Local obstacle avoidance through velocity space search.

Introduction

The Dynamic Window Approach (DWA) is a local motion planning algorithm that selects optimal velocity commands by searching the velocity space.

Algorithm Overview

1. Compute the dynamic window (reachable velocities)

2. Sample candidate velocities

3. Simulate trajectories for each candidate

4. Evaluate trajectories with objective function

5. Select best velocity

Dynamic Window

The dynamic window constrains velocities to those reachable within one time step:

\[V_d = \{(v, \omega) | v \in [v_c - \dot{v}_{max} \cdot \Delta t, v_c + \dot{v}_{max} \cdot \Delta t]\}\]

Combined with velocity limits:

\[V_s = \{(v, \omega) | v \in [0, v_{max}], \omega \in [-\omega_{max}, \omega_{max}]\}\]

Trajectory Simulation

For each velocity sample, predict the trajectory:

\[ \begin{align}\begin{aligned}x_{t+1} = x_t + v \cos(\theta_t) \cdot \Delta t\\y_{t+1} = y_t + v \sin(\theta_t) \cdot \Delta t\\\theta_{t+1} = \theta_t + \omega \cdot \Delta t\end{aligned}\end{align} \]

Objective Function

\[G(v, \omega) = \alpha \cdot heading(v, \omega) + \beta \cdot clearance(v, \omega) + \gamma \cdot velocity(v, \omega)\]

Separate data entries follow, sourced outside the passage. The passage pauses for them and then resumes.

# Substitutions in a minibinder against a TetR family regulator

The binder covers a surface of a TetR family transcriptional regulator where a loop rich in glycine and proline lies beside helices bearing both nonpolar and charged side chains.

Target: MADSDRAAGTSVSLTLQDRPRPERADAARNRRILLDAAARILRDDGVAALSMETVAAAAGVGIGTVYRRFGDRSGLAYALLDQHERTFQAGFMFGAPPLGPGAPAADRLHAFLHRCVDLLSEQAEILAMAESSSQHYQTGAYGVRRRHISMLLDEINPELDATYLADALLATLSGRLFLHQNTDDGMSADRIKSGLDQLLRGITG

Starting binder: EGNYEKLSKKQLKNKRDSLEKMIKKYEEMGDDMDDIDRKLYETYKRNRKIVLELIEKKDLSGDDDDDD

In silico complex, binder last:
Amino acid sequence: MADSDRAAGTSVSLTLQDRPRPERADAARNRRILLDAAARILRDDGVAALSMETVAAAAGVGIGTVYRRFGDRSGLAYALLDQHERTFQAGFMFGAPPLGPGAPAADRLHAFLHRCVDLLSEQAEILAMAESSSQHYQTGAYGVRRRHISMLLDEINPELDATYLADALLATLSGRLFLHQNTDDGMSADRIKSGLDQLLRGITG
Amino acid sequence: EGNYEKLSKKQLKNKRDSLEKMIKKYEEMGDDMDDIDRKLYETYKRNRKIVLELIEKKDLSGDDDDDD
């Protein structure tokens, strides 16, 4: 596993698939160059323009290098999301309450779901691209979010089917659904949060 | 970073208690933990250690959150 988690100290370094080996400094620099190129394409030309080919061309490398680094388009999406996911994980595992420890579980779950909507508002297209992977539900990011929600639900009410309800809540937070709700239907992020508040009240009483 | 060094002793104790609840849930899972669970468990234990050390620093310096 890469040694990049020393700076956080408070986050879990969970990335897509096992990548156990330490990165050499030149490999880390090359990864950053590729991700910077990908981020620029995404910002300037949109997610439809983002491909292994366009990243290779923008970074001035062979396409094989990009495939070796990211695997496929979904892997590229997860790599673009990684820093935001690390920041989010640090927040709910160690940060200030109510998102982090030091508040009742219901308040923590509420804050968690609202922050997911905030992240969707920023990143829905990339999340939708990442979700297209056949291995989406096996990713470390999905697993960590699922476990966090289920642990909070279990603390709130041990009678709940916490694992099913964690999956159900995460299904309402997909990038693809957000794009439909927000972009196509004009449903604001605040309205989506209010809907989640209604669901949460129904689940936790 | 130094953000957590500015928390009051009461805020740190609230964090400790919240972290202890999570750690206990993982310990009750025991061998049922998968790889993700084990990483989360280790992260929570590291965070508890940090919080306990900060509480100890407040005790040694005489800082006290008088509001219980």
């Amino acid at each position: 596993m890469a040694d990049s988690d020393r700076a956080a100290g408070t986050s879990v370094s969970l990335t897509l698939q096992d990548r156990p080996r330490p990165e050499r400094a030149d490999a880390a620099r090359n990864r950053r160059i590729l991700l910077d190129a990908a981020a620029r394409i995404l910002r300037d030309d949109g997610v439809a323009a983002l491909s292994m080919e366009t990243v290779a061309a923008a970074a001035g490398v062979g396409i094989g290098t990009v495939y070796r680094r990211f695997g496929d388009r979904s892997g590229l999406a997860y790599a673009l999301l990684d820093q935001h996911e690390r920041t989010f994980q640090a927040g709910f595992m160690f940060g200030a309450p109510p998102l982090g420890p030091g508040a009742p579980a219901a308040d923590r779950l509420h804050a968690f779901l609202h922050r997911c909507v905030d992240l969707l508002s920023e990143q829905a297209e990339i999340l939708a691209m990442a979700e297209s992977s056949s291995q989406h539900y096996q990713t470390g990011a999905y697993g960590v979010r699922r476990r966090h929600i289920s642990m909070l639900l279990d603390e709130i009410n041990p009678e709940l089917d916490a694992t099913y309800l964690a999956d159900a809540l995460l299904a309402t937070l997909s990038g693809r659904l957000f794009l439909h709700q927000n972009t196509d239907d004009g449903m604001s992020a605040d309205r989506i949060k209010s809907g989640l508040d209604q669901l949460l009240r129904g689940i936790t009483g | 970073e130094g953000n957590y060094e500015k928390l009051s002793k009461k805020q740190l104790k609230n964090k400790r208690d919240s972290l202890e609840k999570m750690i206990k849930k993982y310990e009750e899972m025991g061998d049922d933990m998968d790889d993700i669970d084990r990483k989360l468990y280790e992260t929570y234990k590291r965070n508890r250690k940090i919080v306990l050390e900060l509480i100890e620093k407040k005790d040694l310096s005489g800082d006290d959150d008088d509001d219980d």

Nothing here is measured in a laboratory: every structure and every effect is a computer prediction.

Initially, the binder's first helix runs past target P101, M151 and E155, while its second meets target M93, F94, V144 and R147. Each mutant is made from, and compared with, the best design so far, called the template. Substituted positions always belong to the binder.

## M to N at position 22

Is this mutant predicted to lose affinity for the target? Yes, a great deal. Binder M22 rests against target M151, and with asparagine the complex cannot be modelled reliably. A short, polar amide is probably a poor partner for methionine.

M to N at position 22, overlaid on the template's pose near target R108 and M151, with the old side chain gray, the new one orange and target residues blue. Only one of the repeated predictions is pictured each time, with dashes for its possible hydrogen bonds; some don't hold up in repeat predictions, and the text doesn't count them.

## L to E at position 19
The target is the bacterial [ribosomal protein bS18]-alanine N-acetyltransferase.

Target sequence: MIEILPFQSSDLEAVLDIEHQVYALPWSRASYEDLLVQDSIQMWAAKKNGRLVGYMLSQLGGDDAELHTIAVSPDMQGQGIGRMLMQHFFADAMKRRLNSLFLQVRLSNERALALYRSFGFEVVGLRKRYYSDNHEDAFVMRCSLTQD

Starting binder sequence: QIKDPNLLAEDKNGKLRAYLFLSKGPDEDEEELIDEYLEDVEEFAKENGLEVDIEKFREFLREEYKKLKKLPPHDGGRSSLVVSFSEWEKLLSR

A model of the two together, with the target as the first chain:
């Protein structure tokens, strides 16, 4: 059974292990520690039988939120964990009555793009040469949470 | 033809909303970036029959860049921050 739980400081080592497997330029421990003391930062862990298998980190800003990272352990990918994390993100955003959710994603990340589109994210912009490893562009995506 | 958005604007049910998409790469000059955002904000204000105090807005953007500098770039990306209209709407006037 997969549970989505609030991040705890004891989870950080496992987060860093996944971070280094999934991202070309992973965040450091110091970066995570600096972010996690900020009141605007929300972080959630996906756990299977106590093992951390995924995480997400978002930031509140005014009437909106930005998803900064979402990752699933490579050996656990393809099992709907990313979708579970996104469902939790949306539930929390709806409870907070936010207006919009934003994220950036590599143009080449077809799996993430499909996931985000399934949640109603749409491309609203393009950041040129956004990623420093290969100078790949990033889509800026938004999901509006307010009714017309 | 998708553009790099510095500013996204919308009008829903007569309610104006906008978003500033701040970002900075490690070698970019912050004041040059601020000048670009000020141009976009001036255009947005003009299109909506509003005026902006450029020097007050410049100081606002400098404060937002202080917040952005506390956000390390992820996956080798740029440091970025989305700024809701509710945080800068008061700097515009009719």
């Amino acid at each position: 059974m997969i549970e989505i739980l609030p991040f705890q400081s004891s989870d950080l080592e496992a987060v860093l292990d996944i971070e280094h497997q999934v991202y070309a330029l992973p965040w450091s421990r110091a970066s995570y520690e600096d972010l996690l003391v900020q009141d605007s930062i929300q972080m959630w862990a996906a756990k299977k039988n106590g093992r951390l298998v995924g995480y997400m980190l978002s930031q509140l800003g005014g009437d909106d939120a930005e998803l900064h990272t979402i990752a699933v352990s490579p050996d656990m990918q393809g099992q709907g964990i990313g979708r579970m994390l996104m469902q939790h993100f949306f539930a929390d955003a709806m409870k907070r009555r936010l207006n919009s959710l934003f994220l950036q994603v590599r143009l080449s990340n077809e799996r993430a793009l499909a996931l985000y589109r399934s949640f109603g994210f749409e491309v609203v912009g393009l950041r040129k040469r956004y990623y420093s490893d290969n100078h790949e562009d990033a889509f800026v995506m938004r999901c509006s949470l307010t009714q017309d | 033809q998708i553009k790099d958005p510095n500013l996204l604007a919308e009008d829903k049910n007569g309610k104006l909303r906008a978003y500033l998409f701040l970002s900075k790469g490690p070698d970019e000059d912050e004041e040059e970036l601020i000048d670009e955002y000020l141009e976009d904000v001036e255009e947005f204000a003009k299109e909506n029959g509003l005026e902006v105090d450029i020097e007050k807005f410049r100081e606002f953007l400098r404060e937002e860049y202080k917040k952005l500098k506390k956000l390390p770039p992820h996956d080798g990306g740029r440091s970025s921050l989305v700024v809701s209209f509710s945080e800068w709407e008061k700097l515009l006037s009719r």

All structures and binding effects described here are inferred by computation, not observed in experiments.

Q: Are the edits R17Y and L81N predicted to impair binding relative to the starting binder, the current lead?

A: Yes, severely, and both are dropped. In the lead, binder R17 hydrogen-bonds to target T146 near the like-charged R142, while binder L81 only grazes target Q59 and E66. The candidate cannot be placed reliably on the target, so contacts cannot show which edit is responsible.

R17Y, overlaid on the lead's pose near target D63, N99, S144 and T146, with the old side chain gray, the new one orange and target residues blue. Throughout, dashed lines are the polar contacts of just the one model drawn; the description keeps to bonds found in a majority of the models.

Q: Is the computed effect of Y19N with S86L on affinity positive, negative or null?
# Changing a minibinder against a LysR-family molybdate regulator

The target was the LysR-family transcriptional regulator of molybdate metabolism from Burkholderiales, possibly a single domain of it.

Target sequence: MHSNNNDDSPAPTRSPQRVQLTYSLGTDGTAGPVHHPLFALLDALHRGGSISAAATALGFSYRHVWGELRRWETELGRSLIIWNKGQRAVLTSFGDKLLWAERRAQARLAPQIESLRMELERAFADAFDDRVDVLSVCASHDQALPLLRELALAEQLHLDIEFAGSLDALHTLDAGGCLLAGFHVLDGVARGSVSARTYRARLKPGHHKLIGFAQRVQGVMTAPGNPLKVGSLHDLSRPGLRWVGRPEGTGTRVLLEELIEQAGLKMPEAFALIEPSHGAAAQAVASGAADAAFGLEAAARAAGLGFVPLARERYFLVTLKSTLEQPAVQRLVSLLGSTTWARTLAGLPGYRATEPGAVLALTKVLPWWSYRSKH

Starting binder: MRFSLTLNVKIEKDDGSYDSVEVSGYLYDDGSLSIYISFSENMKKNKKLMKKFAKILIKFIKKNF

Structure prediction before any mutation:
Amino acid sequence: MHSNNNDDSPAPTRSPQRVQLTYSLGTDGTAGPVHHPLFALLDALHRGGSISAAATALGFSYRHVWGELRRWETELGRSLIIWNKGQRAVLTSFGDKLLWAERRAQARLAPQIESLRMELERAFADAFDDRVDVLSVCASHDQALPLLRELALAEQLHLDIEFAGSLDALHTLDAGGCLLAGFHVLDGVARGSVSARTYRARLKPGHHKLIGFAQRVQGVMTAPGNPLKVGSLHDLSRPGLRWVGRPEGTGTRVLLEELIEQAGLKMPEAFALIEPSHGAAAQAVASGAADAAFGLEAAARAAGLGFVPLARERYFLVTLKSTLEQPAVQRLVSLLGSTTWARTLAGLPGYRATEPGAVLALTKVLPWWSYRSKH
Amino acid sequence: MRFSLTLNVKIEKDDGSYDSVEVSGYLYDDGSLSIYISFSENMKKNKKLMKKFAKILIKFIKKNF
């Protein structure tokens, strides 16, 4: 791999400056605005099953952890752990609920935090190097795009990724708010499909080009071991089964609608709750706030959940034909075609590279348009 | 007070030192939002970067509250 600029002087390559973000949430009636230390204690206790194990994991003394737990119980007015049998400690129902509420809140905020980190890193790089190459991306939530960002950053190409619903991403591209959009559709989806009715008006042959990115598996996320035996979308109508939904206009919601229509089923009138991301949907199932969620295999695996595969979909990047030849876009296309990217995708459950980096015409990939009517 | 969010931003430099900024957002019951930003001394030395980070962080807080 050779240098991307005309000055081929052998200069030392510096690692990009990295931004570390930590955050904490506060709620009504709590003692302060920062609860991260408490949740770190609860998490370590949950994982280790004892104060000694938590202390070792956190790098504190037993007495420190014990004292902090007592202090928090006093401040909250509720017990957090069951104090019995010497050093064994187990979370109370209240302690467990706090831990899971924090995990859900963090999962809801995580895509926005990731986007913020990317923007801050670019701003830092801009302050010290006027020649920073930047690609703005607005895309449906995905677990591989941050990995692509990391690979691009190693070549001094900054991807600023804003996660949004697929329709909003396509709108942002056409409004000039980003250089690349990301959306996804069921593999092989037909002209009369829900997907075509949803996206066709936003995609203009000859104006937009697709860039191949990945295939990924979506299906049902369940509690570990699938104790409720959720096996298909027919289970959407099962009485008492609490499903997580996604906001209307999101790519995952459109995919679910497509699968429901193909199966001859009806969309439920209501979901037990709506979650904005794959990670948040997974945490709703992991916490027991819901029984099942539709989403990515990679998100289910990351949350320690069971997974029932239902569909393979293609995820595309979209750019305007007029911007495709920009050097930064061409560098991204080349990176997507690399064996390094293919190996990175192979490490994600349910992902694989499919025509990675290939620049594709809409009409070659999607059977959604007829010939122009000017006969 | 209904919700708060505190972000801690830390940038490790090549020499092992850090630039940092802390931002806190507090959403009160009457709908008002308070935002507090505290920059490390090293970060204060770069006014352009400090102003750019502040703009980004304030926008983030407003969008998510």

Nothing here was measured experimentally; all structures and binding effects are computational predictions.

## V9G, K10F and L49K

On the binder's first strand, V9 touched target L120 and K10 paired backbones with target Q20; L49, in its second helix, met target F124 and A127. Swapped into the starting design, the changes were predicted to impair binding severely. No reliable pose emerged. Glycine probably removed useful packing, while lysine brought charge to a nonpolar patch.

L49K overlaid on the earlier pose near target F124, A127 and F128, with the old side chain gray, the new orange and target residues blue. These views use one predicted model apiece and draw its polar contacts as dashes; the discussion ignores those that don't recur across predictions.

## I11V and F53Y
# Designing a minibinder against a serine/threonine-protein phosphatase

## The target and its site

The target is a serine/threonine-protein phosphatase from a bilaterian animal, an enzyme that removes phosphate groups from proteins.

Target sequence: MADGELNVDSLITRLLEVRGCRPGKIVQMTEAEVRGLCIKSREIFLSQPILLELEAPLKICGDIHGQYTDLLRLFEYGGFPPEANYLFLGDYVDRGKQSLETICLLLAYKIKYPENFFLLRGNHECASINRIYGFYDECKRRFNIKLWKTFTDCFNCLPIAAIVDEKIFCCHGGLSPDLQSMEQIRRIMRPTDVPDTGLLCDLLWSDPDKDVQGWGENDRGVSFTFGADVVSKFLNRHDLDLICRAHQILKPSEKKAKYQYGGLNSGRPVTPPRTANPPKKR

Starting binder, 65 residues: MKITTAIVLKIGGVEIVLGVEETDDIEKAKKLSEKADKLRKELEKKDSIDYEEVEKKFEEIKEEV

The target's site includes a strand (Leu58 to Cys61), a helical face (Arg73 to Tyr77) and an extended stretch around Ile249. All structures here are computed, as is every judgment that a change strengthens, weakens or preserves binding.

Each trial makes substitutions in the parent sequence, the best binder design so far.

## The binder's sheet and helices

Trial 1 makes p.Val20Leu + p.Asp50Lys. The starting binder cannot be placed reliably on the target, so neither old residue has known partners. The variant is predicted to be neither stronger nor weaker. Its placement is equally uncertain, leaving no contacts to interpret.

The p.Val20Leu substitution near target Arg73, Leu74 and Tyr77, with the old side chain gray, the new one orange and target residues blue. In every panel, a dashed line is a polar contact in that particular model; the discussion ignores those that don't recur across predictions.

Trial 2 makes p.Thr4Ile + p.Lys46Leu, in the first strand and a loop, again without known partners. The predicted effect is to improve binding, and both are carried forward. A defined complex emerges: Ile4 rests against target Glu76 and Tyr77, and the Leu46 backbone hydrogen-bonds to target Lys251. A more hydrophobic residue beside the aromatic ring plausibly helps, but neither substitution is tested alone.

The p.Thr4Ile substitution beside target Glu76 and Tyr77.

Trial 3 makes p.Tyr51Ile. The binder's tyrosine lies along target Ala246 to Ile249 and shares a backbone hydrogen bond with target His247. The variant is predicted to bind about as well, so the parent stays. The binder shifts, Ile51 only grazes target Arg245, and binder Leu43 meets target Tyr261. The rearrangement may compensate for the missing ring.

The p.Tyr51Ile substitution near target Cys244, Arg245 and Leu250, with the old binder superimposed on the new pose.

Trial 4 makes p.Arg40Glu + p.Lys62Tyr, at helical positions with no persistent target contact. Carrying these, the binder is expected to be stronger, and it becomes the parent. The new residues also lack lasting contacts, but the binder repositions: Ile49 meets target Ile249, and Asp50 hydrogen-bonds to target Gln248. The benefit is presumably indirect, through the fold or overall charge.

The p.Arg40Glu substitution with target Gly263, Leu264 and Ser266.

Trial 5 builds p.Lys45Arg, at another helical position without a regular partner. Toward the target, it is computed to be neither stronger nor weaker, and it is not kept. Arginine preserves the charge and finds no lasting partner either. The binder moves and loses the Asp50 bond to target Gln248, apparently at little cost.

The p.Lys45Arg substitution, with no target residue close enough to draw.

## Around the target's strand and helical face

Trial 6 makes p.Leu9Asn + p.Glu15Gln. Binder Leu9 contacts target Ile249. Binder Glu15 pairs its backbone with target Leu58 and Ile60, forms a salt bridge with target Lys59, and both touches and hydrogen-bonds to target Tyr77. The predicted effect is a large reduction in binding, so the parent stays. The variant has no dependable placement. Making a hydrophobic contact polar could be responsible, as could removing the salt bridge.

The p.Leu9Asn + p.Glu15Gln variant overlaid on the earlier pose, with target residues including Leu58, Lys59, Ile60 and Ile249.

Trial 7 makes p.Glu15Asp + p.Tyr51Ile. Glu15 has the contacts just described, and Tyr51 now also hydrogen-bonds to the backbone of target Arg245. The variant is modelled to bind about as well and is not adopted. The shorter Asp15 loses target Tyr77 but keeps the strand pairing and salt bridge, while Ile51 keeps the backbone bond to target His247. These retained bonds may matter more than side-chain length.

• heading: Alignment with goal direction

• clearance: Distance to nearest obstacle

• velocity: Preference for higher speeds

Admissible Velocities

Velocities that allow stopping before collision:

\[v \leq \sqrt{2 \cdot dist(v, \omega) \cdot \dot{v}_b}\]

References

• Fox, D., Burgard, W., & Thrun, S. (1997). “The dynamic window approach to collision avoidance.”